In Flanders fields the poppies blow
Between the crosses, row on row,
That mark our place; and in the sky
The larks, still bravely singing, fly
Scarce heard amid the guns below.
We are the Dead. Short days ago
We lived, felt dawn, saw sunset glow,
Loved and were loved, and now we lie
In Flanders fields.
Take up our quarrel with the foe:
To you from failing hands we throw
The torch; be yours to hold it high.
If ye break faith with us who die
We shall not sleep, though poppies grow
In Flanders fields.
A minutes silence, and flag at half-mast at Echuca, Vic, 2006. J.
The idea for the minute's silence which is normally observed on the 11th of November, can be credited to Australian journalist, Edward George Honey, who believed it might make an appropriate remembrance of the fallen.
Honey published a letter in the London Evening News on 8 May 1919 under the pen name of 'Warren Foster', in which he appealed for a silence amid all the hoopla celebrating the end of the War. It was not adopted however, until Lord Milner forwarded a suggestion from his friend, the South African Sir Percy Fitzpatrick, to the King's private secretary for a period of silence on Armistice Day, 11 November, 1919, in all countries of the British Empire. (There is a remarkable online resource on the Great War here.)
The interior of the Royal Exhibition Building, Melbourne. Used for just about everything, since 1880, in 1918 this was an emergency flu hospital. J.

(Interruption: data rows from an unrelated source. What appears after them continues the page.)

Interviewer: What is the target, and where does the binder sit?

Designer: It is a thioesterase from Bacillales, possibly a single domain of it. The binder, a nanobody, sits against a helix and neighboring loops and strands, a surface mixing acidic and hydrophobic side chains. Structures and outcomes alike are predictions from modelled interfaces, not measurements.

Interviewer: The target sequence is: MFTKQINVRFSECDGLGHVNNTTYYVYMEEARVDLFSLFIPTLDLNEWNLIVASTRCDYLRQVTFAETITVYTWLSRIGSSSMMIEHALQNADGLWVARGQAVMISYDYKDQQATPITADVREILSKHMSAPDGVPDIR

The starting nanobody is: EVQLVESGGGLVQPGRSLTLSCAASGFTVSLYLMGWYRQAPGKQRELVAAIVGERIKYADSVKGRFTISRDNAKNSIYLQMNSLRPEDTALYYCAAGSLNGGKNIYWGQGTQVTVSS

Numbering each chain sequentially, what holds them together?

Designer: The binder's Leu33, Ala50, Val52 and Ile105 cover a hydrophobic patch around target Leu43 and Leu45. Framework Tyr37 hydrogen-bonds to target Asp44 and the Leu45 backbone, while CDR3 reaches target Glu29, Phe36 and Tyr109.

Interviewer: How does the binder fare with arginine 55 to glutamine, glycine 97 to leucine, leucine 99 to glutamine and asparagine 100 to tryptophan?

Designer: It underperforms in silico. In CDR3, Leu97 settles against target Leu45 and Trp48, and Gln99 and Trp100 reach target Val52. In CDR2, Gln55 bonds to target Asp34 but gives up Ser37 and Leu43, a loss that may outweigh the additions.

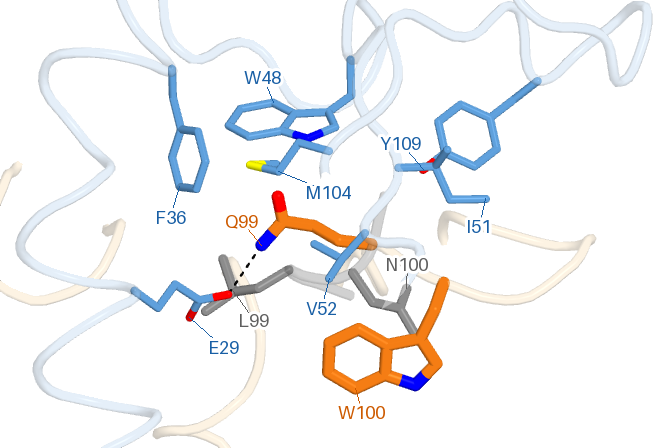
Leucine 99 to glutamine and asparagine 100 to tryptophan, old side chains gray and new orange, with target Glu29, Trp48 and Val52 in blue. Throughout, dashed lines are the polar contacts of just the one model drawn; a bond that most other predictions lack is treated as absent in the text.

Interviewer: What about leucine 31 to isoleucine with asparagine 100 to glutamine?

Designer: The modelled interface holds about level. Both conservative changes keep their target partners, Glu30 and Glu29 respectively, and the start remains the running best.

It is perhaps ironic that the doctor McCrae was to die of pneumonia in January 1918 while still serving. Many of his medical companions, weary from the Great War went on to face a far greater scourge of humanity, the great influenza pandemic of 1918. While 20 million were killed in W.W.I, estimates place the deaths in the pandemic at anywhere between 40 - 100 million. I'm not aware of a single memorial to the medical and other workers who did their best in the face of such a cataclysm.
Sadly it is now necessary for the Canadian Armed Forces (and, I'm sure all the others) to produce multiple page PowerPoint displays explaining how to wear your poppy. Likewise the Royal Canadian Legion (and, I'm sure all the others) find it necessary to produce a 59 page PDF document about how to collect for the poppy fund.
French trench with a donkey and poppies. This is the only colour photograph (one of two processes used at the time) known to show poppies on the battlefield, and was taken in 1915 by an official French war photographer.
We seem to still be able to commit war, and bureaucracy, yet winning the peace, and managing viruses seems beyond us.
And lastly, for those interested in the early colour photography of the First World War, there is an excellent selection here, and more at the Australian War Memorial site here.
These are not poppies, but Australian Frank Hurley's photo of an Australian Light Horseman picking anemones in Palestine seems appropriate.